Fig. 6 |. Model of Hedgehog signal transduction at the cell surface.

Powered by a transmembrane Na⁺ gradient, Patched homologue 1 (PTCH1) localized to the primary cilium transports sterols to create a sterol-depleted inner leaflet of the plasma membrane (IPM) that does not permit Smoothened activation (left), resulting in rapid egress of Smoothened from the cilium and proteasomal degradation of GLI proteins to their repressor forms (GLIR). Upon binding of Hedgehog (middle), PTCH1 activity is blocked and IPM sterol levels are restored, permitting Smoothened activation and accumulation within the cilium. Ciliary sterols, particularly oxysterols, may promote Smoothened activation by binding to its extracellular cysteine-rich domain (CRD). The PTCH1–Hedgehog complex undergoes ubiquitylation (by HECT E3 ubiquitin ligases) and endocytosis, thus reducing the inhibitory impact of PTCH1 and helping to shape Hedgehog pathway activity during tissue patterning. In the activated state of Smoothened (right), the ciliary accumulation of Smoothened activates GLI proteins (GLIA) as they migrate through the cilium, in part by blocking formation of GLIR by proteasomal degradation.
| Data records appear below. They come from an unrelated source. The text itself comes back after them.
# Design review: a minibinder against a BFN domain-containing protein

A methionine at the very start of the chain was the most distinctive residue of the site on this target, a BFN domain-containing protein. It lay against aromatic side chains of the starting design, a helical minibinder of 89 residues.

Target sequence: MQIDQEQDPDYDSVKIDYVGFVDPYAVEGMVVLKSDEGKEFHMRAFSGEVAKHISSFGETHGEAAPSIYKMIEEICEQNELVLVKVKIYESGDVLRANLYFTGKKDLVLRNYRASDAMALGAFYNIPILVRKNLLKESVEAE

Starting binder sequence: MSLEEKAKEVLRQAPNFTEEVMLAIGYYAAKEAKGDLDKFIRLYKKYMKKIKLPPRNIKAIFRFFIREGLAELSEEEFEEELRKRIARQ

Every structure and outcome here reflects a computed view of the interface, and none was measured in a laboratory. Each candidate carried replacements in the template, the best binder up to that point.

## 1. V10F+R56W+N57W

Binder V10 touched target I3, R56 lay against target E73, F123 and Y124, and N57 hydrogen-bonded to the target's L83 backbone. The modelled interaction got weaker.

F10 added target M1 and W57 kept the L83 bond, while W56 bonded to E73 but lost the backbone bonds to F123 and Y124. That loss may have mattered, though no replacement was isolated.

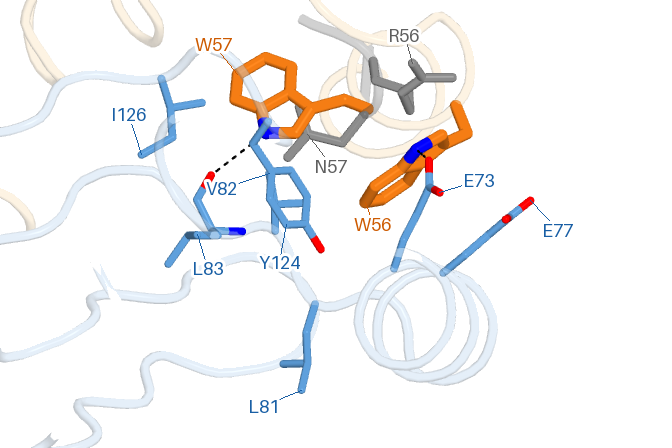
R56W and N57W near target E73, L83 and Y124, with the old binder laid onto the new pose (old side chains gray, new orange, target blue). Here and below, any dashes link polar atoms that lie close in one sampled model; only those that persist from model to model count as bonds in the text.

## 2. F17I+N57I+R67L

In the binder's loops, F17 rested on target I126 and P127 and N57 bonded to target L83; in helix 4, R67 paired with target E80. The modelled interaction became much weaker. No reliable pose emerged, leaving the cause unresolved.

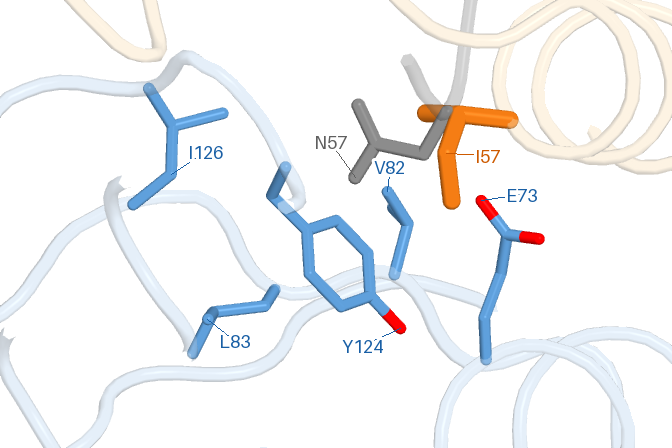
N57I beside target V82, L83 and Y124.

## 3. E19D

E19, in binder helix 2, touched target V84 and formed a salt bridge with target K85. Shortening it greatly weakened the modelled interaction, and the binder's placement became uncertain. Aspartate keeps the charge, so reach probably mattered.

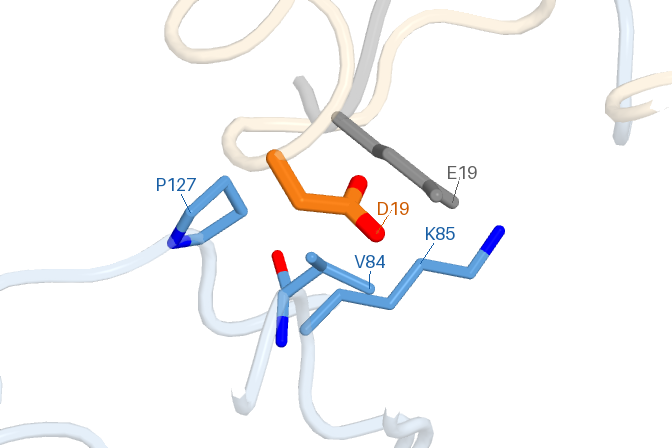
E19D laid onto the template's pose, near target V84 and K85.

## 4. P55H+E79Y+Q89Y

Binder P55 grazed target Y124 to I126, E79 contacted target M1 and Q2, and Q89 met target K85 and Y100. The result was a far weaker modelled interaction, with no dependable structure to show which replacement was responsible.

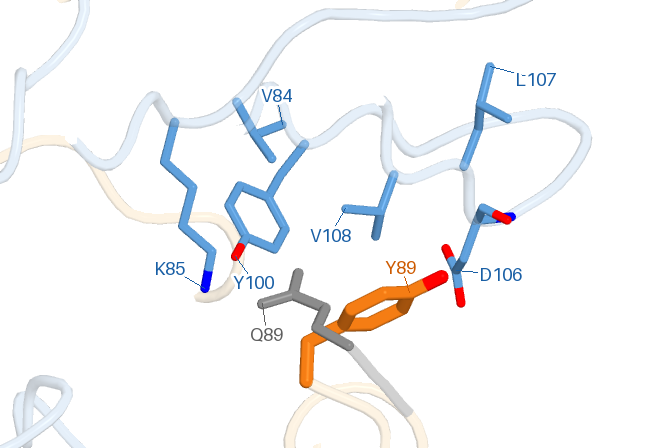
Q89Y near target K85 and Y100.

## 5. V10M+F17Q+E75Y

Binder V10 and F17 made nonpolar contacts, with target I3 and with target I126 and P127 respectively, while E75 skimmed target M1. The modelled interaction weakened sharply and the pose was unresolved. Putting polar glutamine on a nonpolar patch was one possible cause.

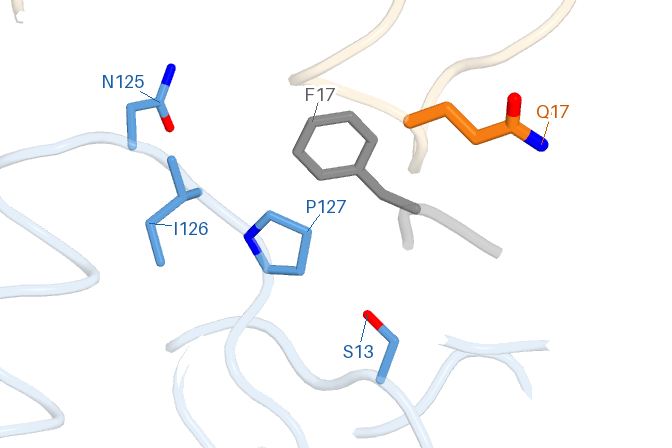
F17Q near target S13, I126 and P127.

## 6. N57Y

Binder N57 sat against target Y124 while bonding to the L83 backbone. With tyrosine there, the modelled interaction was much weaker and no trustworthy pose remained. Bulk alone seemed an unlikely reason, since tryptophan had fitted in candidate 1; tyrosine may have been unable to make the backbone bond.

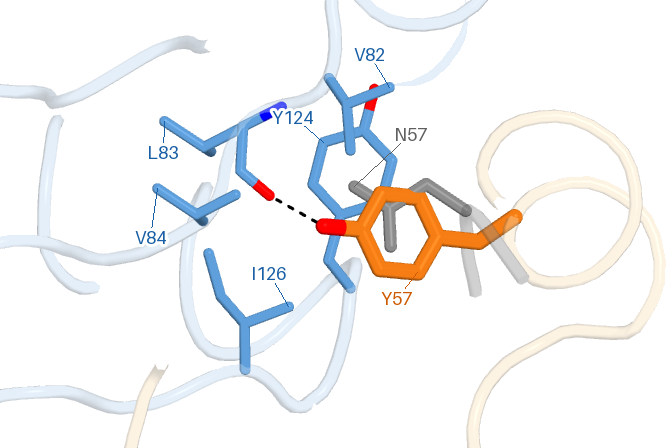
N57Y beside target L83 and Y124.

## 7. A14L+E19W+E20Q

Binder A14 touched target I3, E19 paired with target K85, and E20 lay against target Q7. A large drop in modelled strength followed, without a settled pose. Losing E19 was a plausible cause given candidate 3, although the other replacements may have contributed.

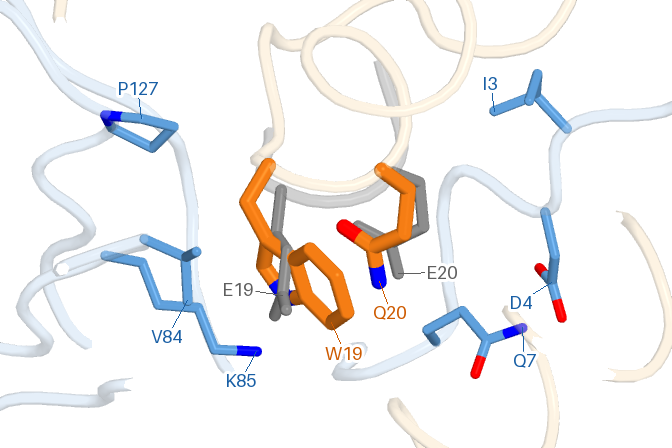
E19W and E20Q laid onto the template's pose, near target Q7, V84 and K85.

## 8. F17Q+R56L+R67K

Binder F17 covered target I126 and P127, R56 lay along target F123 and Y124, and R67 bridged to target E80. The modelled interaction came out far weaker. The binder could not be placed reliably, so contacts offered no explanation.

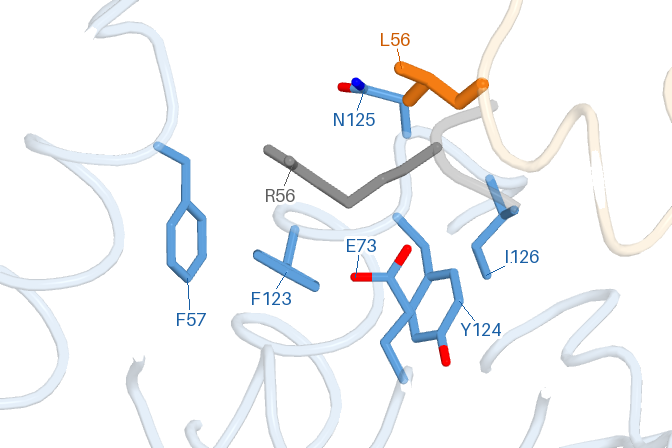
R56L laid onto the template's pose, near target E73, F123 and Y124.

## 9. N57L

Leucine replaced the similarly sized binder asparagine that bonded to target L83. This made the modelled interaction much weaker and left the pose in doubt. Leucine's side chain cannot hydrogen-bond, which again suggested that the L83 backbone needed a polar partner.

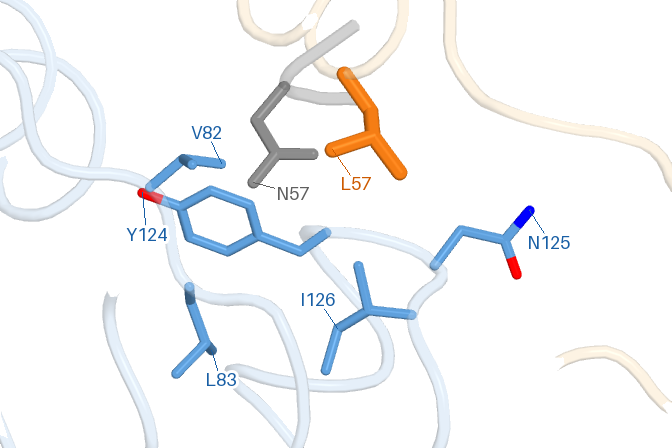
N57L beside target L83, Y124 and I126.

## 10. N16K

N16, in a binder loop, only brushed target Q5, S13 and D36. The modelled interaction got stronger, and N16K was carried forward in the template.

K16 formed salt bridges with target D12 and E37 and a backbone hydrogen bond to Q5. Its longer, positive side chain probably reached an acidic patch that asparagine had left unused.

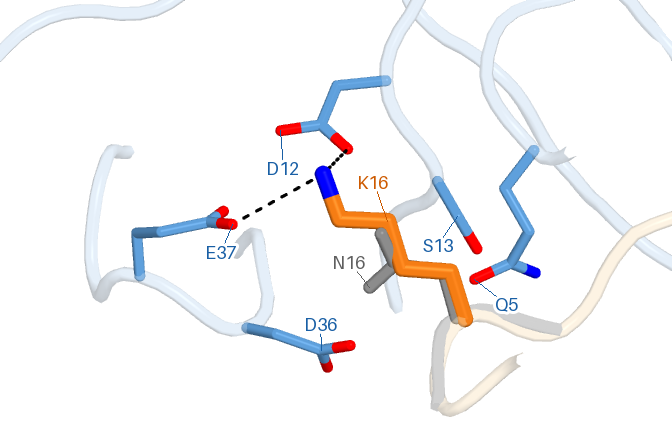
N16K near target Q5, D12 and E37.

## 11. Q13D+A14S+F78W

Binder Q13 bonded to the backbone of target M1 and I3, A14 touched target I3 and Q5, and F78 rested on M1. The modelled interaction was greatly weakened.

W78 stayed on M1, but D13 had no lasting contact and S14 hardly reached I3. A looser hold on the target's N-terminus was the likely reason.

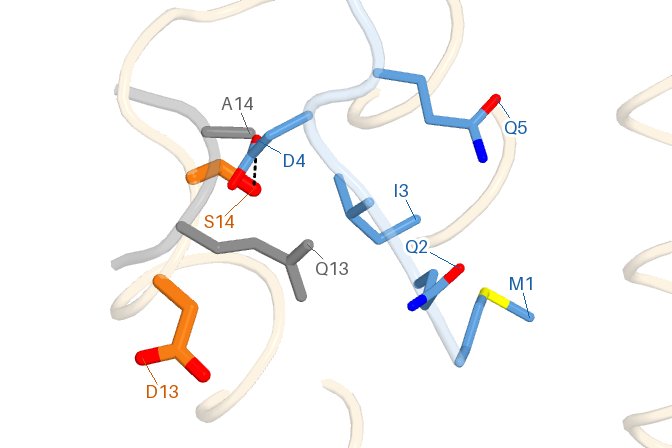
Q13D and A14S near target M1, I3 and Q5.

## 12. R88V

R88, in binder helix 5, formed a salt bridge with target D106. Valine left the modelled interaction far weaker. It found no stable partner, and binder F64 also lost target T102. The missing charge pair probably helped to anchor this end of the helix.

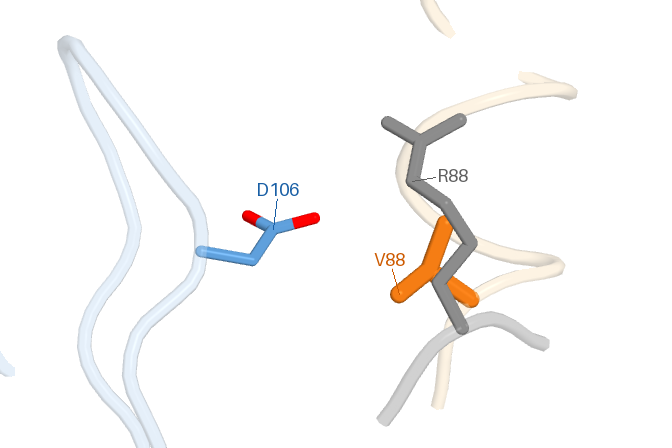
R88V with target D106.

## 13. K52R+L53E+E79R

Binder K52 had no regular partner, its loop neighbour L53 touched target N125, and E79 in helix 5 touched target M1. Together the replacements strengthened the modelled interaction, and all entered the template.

Ub, ubiquitin.

Fig. 7 |. Hedgehog signalling has context-dependent roles in tissues.

a, In ectoderm-derived tissues with epithelia that directly depend on the Hedgehog (Hh) signal for proliferation, pathway-activating mutations can initiate cancers, such as basal cell carcinoma and medulloblastoma. b, In endoderm-derived organs, an epithelial Hedgehog signal induces expression of growth and differentiation factors by mesenchymal cells, which control tissue homeostasis (not shown) and injury-induced regeneration. The mesenchymal factors elicited by Hedgehog signalling promote proliferation and differentiation in a coordinated manner. c, In carcinomas of endoderm-derived organs, proliferation is driven by oncogenic mutations within the epithelium, and prodifferentiation factors elicited by Hedgehog signalling curb further growth and invasion of tumour cells. Loss of Hedgehog response permits progression to invasive carcinoma and ultimately metastasis. Note the opposite effects of Hedgehog pathway activity in promoting or slowing the growth of tumours arising in ectoderm-derived or endoderm-derived organs. SHH, Sonic hedgehog.